Bu söz, sadece bir şiir mısrası değil, bir hayat pusulasıdır.
Yunus, burada bize şunu söyler:
Kâinatın sırlarını çözsen, binlerce kitap ezberlesen bile, kendini bilmezsen bütün o bilgi kuru bir yüktür.
Kendini bilmek ise, varlığının asıl sahibini bilmekten; Hak’kı tanımaktan geçer.
Hak/ikat…
Bu sadece kelimelerin zarif bir oyunu değil; insanın hayat yolculuğunun özeti, pusulası, rehberidir.
Hakikati bilmek, Hakk’ı bulmak demektir.
Hakk’a varmak ise, varlığın en derin sırrına kavuşmaktır.
Ve işte o an, arayış biter; arayan, aranan olur.
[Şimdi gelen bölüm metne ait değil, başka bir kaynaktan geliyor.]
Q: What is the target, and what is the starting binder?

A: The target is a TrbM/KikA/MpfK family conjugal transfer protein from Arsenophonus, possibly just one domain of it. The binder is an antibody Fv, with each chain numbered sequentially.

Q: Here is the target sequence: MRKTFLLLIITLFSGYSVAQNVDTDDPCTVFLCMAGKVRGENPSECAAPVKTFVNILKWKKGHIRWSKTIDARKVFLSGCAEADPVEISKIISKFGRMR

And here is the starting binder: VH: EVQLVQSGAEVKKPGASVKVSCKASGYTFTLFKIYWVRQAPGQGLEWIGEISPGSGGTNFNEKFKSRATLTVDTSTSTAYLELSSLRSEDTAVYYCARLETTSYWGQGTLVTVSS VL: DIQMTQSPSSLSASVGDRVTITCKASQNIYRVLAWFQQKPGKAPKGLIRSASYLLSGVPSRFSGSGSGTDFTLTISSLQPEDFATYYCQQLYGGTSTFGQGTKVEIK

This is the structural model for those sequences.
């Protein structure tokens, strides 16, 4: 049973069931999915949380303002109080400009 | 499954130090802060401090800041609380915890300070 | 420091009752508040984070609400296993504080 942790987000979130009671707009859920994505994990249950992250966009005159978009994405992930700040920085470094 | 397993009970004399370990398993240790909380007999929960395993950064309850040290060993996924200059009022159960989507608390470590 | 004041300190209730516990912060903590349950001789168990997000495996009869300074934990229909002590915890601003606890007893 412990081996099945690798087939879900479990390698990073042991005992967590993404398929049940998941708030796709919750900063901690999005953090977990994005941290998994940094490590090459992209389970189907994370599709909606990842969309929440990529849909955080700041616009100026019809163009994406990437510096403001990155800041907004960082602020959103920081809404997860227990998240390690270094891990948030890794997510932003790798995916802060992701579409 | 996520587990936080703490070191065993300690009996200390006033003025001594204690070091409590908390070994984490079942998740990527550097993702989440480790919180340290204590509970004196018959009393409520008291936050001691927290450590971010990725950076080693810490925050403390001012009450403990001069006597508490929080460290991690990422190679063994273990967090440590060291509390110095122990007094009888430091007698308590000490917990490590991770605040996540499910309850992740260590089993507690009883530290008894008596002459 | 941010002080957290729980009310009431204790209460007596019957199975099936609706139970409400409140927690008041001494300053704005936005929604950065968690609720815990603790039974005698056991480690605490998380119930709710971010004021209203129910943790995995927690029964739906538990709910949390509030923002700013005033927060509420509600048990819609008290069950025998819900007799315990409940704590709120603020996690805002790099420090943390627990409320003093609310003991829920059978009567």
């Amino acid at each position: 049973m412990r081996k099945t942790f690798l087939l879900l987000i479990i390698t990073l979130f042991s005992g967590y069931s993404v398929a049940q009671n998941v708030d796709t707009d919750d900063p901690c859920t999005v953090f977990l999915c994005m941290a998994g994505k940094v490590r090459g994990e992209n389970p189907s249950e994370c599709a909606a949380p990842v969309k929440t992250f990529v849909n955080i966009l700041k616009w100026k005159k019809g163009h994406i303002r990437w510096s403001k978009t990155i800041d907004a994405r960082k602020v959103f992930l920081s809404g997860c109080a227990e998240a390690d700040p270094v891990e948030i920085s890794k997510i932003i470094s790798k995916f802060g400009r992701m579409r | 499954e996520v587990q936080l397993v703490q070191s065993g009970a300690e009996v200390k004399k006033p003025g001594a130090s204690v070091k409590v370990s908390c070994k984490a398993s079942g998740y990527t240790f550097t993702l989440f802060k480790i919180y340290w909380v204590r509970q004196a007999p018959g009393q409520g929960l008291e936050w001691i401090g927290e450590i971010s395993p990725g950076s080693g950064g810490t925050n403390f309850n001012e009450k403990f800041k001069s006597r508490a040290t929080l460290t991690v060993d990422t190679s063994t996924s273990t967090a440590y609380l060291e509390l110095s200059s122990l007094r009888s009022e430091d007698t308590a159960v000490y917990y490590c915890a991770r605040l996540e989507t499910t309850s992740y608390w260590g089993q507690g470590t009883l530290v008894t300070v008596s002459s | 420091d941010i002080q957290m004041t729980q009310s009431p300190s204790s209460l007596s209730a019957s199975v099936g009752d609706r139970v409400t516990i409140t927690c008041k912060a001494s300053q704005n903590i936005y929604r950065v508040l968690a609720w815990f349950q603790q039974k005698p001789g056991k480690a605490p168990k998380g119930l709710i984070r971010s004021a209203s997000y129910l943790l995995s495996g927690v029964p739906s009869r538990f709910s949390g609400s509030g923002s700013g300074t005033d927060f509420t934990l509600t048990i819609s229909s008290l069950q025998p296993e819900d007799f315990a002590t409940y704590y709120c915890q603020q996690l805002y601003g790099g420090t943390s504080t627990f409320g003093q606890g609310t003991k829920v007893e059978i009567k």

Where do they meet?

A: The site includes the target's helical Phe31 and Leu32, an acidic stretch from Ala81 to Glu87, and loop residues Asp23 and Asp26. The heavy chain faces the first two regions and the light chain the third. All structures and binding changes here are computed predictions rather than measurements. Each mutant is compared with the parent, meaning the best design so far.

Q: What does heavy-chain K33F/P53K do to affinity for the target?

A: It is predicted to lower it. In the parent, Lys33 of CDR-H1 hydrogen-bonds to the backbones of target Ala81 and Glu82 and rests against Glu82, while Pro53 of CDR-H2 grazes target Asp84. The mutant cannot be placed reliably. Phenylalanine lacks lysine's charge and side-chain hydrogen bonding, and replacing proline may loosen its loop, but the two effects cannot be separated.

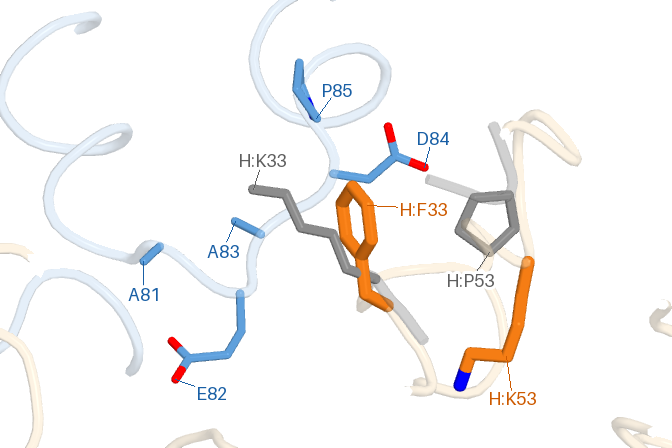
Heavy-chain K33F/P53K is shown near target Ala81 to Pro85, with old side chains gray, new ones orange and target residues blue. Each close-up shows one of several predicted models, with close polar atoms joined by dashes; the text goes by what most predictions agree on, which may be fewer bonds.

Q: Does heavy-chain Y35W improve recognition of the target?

Bugün biz, bilgi çağında yaşıyoruz ama hikmet yoksunuyuz.
Bilgiye saniyeler içinde ulaşıyoruz ama hakikati göremiyoruz.
Belki de sorun, hep dışarıya bakmamızda…
Hâlbuki en büyük yolculuk, insanın kendi içine yaptığı yolculuktur.
Çünkü Hak/ikat, dışarıda değil; kalbin derinliklerinde, gönlün sessizliğinde saklıdır.
O hâlde yolumuzu yeniden düşünelim:
Aradığımız şey, belki de bizi çoktan arıyor.
Biz, hakikate yürüdükçe Hak bize yaklaşır.
Ve sonunda, Yunus’un dediği gibi, “Beni bende demen, bende değilim; bir ben vardır bende, benden içeri.”
Vecize:
“Hakikati bulan, Hakk’ı bulur; Hakk’ı bulan, artık aramaz.”